Le filtre d'affordabilité du moteur sautait cette conversion. Il comparait directement le notionnel en USDT à une equity libellée en INR comme si le taux de change était de 1:1 — ce qui faisait qu'une stratégie déclarant currency.INR paraissait environ 83× plus abordable qu'elle ne l'était réellement (puisque 1 USDT vaut à peu près ce nombre de roupies). Sur les scripts concernés, ça doublait à peu près le nombre de trades que le moteur admettait alors que le broker de TradingView les aurait rejetés comme inabordables.

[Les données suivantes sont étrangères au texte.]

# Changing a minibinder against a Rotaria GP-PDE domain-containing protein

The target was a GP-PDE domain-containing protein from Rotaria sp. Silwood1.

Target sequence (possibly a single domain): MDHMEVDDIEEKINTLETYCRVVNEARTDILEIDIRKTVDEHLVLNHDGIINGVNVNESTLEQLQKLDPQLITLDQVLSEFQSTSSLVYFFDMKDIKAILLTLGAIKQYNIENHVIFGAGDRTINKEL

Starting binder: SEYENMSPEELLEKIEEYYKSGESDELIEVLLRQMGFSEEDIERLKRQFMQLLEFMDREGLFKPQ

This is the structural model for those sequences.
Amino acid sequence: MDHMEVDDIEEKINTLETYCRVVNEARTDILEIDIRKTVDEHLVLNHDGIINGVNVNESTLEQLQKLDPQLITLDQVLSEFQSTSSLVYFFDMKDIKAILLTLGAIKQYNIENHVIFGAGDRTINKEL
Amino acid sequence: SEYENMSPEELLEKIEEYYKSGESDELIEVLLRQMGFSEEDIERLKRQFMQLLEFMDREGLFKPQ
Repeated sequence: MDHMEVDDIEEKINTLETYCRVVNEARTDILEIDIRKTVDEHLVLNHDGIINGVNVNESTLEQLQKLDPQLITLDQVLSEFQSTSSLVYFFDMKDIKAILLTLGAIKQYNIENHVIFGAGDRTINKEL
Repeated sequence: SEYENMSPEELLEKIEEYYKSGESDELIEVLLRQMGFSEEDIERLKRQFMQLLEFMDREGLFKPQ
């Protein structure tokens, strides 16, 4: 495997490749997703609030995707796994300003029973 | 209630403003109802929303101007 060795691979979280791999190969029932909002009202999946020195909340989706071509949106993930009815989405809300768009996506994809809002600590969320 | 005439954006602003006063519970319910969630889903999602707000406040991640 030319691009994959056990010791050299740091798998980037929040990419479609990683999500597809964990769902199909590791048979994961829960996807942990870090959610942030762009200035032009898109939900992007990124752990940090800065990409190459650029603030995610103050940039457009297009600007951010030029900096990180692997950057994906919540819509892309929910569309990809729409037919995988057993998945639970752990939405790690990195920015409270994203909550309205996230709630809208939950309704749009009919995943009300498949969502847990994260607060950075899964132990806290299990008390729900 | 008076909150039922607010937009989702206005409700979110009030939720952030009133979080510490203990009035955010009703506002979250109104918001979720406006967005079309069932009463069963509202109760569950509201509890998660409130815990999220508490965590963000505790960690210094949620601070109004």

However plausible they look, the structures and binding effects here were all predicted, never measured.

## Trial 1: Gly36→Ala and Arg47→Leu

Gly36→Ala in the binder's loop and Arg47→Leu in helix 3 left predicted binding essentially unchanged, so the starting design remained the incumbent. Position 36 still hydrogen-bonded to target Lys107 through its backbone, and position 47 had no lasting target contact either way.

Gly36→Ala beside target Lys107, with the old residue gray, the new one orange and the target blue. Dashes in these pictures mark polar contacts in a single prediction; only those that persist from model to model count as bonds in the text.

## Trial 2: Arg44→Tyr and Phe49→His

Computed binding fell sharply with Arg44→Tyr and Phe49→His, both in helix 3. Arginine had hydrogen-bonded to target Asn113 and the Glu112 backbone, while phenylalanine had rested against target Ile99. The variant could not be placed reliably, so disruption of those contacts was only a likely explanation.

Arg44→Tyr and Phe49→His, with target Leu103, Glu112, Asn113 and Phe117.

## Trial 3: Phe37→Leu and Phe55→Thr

Le correctif applique le taux de change de la devise de compte à la marge requise avant que le contrôle d'affordabilité ne s'exécute, exactement au même point du pipeline d'ordre que TradingView. Si vous backtestez avec une devise de compte autre que l'USD contre un symbole coté en USD ou en USDT, c'est ce bug qui gonflait discrètement votre nombre de trades.

Bug n°3 : le trailing stop qui ne s'armait jamais

C'est celui qu'on aurait le plus aimé qu'un utilisateur repère avant nous, parce qu'il échoue en silence. strategy.exit() propose deux façons de spécifier un trailing stop : trail_points, une distance relative au prix d'entrée, et trail_price, un prix d'activation absolu.

// armed correctly today; trail_price-only calls used to never arm at all
strategy.exit("TS", from_entry = "Long", trail_price = close * 1.05, trail_offset = 10)

La condition d'armement du moteur ne vérifiait que trail_points. Un exit trailing spécifié uniquement via trail_price compilait sans erreur, tournait sans erreur, et ne s'armait jamais — la position restait là, sans aucun trailing stop actif, en silence, pendant tout le backtest. Aucune exception, aucune ligne de log, aucun trade. La stratégie avait l'air protégée. Elle ne l'était pas.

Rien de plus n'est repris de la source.